Within the listing below, please show every line carrying the string "from".

::: Data provided :::

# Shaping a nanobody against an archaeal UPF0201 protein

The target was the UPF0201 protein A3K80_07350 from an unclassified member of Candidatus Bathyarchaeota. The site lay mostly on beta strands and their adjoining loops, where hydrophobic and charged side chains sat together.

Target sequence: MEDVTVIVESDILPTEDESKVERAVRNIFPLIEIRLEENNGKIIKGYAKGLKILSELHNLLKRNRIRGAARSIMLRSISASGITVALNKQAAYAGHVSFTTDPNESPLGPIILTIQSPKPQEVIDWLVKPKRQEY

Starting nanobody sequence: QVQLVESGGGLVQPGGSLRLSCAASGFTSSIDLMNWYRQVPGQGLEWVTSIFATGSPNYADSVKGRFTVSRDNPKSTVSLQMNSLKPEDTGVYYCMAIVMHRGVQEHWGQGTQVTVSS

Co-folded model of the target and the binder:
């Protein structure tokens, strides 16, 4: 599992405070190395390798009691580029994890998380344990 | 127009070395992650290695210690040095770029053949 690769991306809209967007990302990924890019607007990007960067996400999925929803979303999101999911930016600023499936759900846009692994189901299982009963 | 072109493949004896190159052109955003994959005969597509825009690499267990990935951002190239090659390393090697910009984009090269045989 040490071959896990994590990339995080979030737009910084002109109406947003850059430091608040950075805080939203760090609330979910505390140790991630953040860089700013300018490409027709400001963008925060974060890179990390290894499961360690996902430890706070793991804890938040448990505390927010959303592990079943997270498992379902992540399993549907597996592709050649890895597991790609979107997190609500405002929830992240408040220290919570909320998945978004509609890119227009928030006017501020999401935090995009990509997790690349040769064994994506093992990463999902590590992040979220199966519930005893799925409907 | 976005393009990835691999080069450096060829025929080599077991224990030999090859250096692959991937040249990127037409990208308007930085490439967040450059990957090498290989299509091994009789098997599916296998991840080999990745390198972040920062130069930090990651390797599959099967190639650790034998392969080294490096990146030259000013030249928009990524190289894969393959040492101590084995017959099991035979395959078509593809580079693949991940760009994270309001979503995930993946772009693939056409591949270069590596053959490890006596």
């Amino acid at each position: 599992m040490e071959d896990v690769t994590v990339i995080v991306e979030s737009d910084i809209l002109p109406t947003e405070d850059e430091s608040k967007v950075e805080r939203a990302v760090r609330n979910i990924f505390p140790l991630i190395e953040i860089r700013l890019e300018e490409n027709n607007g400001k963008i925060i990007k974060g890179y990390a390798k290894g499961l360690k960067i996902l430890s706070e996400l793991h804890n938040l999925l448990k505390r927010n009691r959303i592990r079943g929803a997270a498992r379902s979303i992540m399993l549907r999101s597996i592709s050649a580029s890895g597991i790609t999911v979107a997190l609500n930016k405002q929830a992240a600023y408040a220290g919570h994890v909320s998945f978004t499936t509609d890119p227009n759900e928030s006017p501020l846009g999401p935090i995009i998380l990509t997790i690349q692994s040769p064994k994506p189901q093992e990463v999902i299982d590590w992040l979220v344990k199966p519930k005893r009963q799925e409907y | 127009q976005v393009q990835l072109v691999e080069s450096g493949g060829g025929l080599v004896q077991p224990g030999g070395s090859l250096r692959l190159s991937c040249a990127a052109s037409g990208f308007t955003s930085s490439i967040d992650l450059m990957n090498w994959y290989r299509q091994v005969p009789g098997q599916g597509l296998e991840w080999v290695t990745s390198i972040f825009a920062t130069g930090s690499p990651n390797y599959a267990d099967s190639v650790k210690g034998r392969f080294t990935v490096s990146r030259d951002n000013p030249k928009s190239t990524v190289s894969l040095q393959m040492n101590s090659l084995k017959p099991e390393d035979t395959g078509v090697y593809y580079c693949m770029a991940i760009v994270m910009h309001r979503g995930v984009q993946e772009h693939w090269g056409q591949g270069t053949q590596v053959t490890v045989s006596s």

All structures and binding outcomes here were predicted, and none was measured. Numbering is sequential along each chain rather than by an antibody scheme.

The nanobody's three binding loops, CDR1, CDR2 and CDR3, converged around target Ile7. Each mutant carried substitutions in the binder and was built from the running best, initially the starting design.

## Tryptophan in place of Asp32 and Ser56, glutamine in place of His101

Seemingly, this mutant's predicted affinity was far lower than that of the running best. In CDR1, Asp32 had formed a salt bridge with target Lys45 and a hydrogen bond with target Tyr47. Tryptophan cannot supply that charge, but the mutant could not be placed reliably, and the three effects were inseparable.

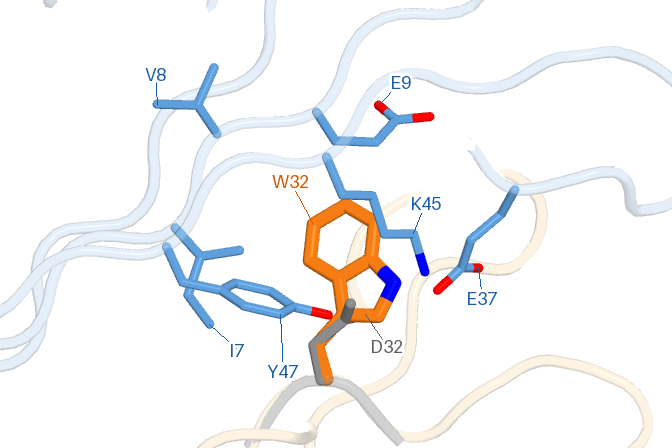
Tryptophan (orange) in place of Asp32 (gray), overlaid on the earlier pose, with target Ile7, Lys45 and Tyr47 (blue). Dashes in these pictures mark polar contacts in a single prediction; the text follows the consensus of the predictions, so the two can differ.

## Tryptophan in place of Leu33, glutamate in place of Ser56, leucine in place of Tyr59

:::

Finished task:
The target was the UPF0201 protein A3K80_07350 from an unclassified member of Candidatus Bathyarchaeota. The site lay mostly on beta strands and their adjoining loops, where hydrophobic and charged side chains sat together.
The nanobody's three binding loops, CDR1, CDR2 and CDR3, converged around target Ile7. Each mutant carried substitutions in the binder and was built from the running best, initially the starting design.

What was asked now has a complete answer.